MARIJUANA QUOTES FROM FAMOUS PEOPLE – HEMP QUOTES
“The prestige of government has undoubtedly been lowered considerably by the prohibition law. For nothing is more destructive of respect for the government and the law of the land than passing laws which cannot be enforced. It is an open secret that the dangerous increase of crime in this country is closely connected with this.”
– Albert Einstein quote on Hemp
“Even if one takes every reefer madness allegation of the prohibitionists at face value, marijuana prohibition has done far more harm to far more people than marijuana ever could.”
– William F. Buckley Jr. quote on Marijuana
“When a private enterprise fails, it is closed down; when a government enterprise fails, it is expanded. Isn’t that exactly what’s been happening with drugs?”
– Milton Friedman quote on Marijuana
“It really puzzles me to see marijuana connected with narcotics . . . dope and all that crap. It’s a thousand times better than whiskey – it’s an assistant – a friend.”
– Louis Armstrong quote on Marijuana
“That is not a drug. It’s a leaf,”
– Arnold Schwarzenegger, U.S. President Wannabe quote on Marijuana
“Hemp is of first necessity to the wealth & protection of the country.”
– Thomas Jefferson, U.S. President quote on Hemp
“Make the most you can of the Indian Hemp seed and sow it everywhere.”
– George Washington, U.S. President quote on Hemp
“When I was in England, I experimented with marijuana a time or two, and I didn’t like it, and I didn’t inhale, and I never tried again.”
– Bill Clinton, U.S. President quote on Marijuana
“When I was a kid I inhaled frequently. That was the point.”
– Barack Obama quote on Marijuana
“There’s been no top authority saying what marijuana does to you. I really don’t know that much about it. I tried it once but it didn’t do anything to me.”
– John Wayne quote on Marijuana
“I think pot should be legal. I don’t smoke it, but I like the smell of it.”
– Andy Warhol quote on Marijuana
“I enjoy smoking cannabis and see no harm in it”.
– Jennifer Aniston quote on Marijuana
“If John Lennon is deported, I’m leaving too…with my musicians..and my marijuana.”
– Art Garfunkel quote on Marijuana
“Forty million Americans smoked marijuana; the only ones who didn’t like it were Judge Ginsberg, Clarence Thomas and Bill Clinton.”

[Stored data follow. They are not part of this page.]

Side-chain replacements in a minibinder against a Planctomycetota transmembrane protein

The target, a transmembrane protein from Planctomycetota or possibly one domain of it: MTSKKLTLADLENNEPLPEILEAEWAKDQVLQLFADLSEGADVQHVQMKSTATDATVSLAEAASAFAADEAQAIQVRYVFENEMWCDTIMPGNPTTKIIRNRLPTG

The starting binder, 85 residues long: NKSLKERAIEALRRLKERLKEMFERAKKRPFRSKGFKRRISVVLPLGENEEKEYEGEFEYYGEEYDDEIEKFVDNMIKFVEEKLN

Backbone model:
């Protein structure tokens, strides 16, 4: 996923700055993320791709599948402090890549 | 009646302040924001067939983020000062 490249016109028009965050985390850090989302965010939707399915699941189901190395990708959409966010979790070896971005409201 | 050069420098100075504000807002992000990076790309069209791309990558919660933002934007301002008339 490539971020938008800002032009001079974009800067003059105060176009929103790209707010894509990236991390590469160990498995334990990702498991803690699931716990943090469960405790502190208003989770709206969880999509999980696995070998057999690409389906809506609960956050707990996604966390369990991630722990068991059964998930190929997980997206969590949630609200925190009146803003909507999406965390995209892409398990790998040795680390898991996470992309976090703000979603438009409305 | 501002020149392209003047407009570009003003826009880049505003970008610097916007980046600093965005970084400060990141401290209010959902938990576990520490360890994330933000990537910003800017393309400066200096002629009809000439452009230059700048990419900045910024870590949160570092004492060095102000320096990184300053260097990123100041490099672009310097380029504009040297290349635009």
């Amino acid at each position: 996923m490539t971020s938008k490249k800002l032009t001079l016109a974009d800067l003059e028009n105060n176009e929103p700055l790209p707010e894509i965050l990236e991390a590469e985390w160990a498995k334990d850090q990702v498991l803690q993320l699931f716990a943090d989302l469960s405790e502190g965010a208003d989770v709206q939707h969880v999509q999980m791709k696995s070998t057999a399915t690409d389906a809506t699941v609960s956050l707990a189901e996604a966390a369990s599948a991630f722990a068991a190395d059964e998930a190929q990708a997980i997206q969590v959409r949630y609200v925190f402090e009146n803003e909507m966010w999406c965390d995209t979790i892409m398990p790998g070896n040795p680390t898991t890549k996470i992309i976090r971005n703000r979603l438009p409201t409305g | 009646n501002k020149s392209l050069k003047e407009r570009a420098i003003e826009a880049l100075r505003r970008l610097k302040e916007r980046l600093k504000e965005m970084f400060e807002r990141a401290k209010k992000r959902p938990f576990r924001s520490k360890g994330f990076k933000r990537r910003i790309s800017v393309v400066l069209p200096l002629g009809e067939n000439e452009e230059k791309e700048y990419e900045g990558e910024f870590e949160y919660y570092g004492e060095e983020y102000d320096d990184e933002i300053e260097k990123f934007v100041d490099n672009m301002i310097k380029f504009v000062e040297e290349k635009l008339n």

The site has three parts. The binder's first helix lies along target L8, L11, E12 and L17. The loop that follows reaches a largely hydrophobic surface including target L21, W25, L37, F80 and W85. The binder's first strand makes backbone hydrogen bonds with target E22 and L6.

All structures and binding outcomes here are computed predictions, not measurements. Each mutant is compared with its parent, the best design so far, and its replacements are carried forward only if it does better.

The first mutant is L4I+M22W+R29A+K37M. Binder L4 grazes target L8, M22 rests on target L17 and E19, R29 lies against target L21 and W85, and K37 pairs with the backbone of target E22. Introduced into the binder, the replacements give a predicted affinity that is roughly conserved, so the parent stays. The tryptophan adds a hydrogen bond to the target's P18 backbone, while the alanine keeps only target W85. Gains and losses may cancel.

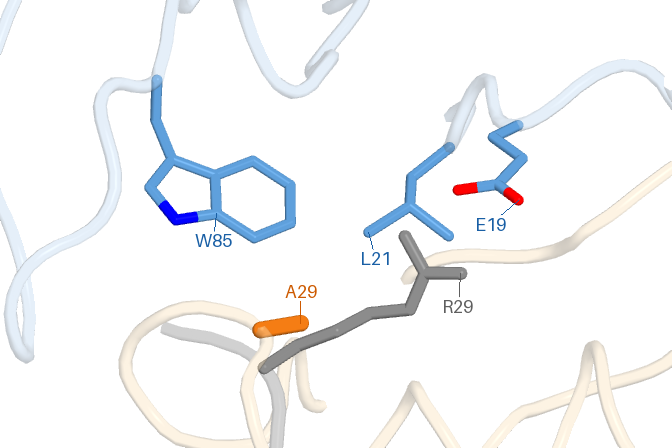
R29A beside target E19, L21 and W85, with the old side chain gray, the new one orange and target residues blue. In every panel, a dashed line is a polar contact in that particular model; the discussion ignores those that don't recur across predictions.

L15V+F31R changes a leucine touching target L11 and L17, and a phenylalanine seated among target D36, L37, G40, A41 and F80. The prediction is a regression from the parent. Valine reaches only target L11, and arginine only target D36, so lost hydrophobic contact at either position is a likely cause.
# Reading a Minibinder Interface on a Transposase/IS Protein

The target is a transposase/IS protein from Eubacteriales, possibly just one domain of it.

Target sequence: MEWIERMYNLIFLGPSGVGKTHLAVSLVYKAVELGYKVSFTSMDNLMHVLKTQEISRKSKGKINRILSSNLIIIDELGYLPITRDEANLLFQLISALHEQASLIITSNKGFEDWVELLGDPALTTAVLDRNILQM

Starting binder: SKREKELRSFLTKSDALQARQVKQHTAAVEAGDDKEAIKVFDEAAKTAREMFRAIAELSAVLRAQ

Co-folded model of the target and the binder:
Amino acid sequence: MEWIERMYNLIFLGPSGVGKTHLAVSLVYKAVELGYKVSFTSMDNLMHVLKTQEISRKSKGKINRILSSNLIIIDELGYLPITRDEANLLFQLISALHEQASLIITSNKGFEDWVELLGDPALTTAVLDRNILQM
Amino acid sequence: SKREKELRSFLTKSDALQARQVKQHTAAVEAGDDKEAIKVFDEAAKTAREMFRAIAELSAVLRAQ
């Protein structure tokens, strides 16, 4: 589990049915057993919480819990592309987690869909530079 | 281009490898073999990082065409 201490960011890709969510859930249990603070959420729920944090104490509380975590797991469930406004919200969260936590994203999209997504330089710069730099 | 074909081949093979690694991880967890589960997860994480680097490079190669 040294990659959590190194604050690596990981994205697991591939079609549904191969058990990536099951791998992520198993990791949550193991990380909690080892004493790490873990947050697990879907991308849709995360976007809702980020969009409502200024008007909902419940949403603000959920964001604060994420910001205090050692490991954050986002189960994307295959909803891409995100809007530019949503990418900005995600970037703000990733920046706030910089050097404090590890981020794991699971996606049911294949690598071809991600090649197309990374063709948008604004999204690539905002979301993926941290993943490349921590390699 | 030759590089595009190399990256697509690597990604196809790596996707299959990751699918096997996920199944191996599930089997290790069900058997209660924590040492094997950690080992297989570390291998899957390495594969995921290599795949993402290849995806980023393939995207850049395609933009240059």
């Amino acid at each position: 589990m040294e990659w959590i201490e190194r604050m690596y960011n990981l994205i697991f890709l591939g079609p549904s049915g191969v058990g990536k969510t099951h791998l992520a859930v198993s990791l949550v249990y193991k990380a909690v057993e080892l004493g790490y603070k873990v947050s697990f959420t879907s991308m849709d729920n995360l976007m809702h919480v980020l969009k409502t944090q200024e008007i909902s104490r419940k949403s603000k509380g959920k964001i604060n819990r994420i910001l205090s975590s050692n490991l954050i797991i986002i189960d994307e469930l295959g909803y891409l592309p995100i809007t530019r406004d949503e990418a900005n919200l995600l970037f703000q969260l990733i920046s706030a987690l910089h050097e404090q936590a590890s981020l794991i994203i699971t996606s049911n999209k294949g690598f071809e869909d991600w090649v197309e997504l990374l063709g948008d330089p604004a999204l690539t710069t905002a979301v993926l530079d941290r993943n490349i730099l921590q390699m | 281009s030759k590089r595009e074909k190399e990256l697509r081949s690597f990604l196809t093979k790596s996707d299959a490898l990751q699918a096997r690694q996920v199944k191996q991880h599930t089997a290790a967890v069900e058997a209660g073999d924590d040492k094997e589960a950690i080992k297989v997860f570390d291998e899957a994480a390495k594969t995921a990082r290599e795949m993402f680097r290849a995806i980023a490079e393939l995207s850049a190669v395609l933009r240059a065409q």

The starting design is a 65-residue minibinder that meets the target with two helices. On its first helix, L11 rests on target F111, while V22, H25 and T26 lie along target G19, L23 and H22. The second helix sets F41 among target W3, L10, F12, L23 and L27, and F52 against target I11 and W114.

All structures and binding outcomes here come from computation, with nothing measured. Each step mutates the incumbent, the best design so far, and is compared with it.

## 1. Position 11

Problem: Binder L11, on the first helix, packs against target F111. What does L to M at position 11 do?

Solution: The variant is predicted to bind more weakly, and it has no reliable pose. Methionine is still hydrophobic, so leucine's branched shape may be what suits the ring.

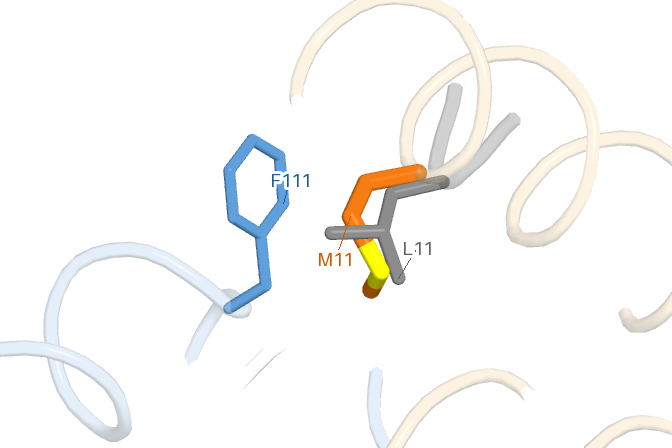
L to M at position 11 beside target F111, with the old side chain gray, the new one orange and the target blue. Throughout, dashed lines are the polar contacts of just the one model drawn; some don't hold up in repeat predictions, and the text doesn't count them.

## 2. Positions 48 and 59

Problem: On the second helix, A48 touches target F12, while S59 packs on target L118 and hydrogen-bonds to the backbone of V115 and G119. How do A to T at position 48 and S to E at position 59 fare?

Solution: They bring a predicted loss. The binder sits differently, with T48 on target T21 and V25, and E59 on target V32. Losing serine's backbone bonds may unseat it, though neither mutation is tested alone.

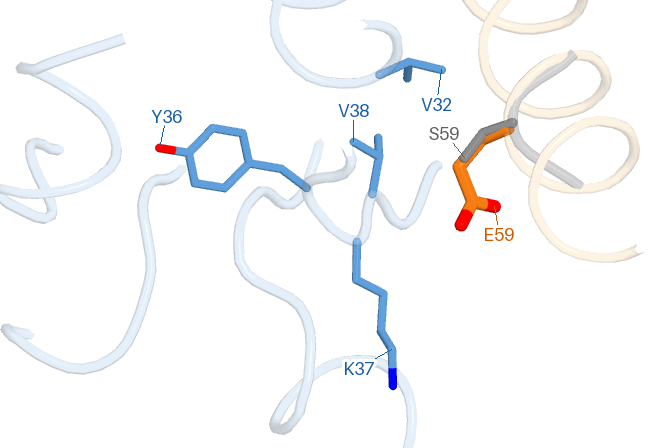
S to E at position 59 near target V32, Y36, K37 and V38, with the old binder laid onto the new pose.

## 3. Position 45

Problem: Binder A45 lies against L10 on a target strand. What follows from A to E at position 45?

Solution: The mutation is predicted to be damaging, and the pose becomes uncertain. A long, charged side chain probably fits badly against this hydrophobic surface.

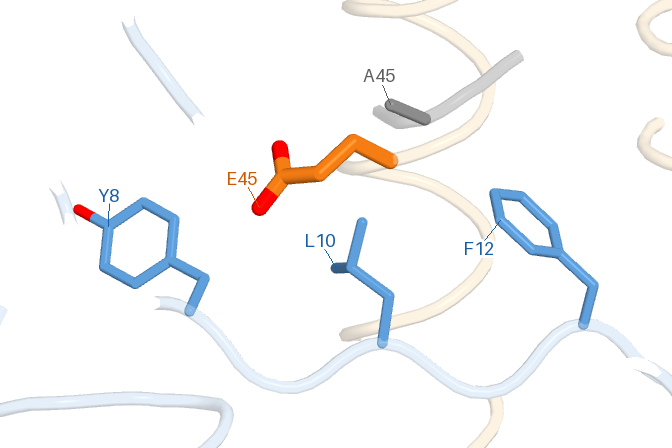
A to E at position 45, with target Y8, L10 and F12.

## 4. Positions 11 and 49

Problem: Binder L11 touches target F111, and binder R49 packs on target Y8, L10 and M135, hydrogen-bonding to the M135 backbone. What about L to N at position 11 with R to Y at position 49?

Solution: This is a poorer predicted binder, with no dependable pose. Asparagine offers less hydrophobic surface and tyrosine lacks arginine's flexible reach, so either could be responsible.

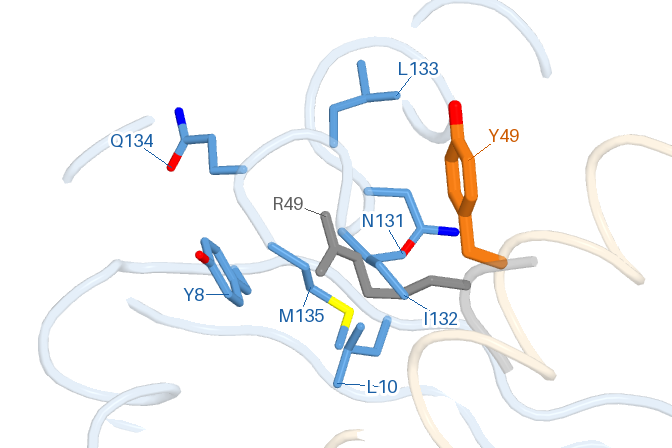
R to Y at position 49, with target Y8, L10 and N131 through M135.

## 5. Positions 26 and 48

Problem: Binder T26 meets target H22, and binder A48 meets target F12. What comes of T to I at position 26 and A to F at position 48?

– Jay Leno quote on Marijuana
“The illegality of cannabis is outrageous, an impediment to full utilization of a drug which helps produce the serenity and insight, sensitivity and fellowship so desperately needed in this increasingly mad and dangerous world.”
– Carl Sagan quote on Marijuana
“I used to smoke marijuana. But I’ll tell you something: I would only smoke it in the late evening. Oh, occasionally the early evening, but usually the late evening – or the mid-evening. Just the early evening, mid-evening and late evening. Occasionally, early afternoon, early mid-afternoon, or perhaps the late-mid-afternoon. Oh, sometimes the early-mid-late-early morning. . . . …But never at dusk.”
– Steve Martin quote on Marijuana
“When you return to this mundane sphere from your visionary world, you would seem to leave a Neapolitan spring for a Lapland winter – to quit paradise for earth – heaven for hell! Taste the hashish, guest of mine – taste the hashish!” – Alexander Dumas quote on Marijuana
“Why use up the forests which were centuries in the making and the mines which required ages to lay down, if we can get the equivalent of forest and mineral products in the annual growth of the hemp fields?”
– Henry Ford quote on Marijuana
“If the words “life, liberty and the pursuit of happiness” don’t include the right to experiment with your own consciousness, then the Declaration of Independence isn’t worth the hemp it was written on.”
– Terence McKenna quote on Marijuana
“Penalties against possession of a drug should not be more damaging to an individual than the use of the drug itself; and where they are, they should be changed. Nowhere is this more clear than in the laws against possession of marihuana in private for personal use… Therefore, I support legislation amending Federal law to eliminate all Federal criminal penalties for the possession of up to one ounce of marihuana.”
– Jimmy Carter, U.S. President quote on Marijuana
“We shall, by and by, want a world of hemp more for our own consumption.”
– John Adams, U.S. President quote on Hemp
“La cucaracha, la cucaracha, Ya no quieres caminar, Porque no tienes,
Porque le falta, Marihuana que fumar.”